(EXTRACTED ENTRIES Opens)

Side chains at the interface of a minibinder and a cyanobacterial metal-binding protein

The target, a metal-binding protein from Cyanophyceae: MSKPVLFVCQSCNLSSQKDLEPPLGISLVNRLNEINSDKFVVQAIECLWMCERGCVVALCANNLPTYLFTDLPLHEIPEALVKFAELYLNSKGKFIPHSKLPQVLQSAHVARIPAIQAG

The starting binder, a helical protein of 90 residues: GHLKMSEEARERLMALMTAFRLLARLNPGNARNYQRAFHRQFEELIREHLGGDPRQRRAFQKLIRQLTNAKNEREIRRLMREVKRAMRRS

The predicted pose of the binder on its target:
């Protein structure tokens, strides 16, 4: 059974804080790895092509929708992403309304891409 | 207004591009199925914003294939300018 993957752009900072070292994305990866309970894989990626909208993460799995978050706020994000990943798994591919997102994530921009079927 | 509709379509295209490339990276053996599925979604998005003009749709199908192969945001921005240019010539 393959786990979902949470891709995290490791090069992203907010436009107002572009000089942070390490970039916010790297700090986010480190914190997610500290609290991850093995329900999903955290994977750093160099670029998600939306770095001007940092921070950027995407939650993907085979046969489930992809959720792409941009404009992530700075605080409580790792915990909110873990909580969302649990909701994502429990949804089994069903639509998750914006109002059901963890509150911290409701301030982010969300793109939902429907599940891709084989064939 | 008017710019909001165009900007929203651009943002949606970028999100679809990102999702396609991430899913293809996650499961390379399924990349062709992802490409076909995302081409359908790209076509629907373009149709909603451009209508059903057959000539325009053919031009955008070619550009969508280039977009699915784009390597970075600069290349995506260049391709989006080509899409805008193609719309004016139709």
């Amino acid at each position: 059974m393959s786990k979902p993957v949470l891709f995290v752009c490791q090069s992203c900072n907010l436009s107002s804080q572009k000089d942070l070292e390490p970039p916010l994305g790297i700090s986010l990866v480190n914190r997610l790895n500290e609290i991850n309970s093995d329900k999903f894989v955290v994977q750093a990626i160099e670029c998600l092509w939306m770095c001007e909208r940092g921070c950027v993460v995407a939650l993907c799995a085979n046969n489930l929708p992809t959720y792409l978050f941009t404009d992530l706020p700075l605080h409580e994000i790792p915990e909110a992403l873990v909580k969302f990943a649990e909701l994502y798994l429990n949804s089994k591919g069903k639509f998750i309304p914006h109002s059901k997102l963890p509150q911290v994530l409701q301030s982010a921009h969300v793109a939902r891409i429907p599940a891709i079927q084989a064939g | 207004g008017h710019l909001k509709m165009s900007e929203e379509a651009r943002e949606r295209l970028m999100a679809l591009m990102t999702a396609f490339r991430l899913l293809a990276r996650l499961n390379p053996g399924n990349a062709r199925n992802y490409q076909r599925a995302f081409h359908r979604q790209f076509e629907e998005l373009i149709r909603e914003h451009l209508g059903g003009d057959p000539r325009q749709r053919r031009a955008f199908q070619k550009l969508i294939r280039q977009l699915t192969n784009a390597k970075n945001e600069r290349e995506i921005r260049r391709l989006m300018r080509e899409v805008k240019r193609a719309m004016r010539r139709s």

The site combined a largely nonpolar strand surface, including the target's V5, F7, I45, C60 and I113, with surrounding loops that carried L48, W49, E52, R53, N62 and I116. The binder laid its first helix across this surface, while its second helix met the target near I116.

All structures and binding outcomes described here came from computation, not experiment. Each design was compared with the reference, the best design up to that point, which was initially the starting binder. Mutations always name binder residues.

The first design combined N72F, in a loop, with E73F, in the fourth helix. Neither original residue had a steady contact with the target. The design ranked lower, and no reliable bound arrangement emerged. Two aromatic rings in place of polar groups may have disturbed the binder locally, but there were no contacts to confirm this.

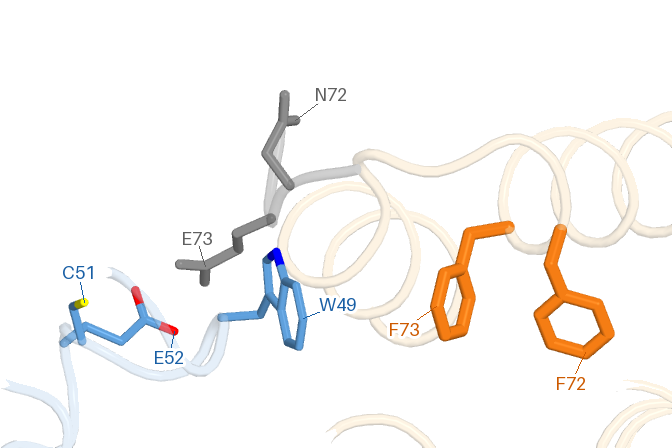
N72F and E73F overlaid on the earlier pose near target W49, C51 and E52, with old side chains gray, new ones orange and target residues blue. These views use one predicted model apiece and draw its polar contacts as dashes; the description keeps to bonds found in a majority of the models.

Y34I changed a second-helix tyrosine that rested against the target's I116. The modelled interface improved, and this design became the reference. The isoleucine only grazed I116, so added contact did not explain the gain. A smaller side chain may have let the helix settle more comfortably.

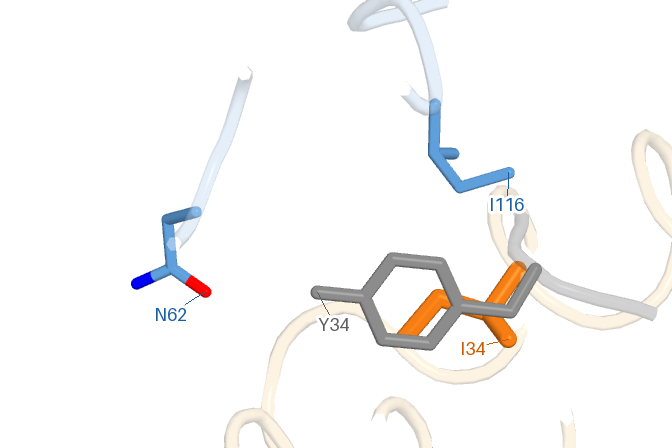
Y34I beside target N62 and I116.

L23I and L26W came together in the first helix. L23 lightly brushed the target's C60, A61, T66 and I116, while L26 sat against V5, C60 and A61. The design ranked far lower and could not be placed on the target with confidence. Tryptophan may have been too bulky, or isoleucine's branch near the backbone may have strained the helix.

(EXTRACTED ENTRIES Closes)

AIM OF THE TASK: State how many lines of the records contain the string "lower". The number is the whole answer.

TASK RESULT: 2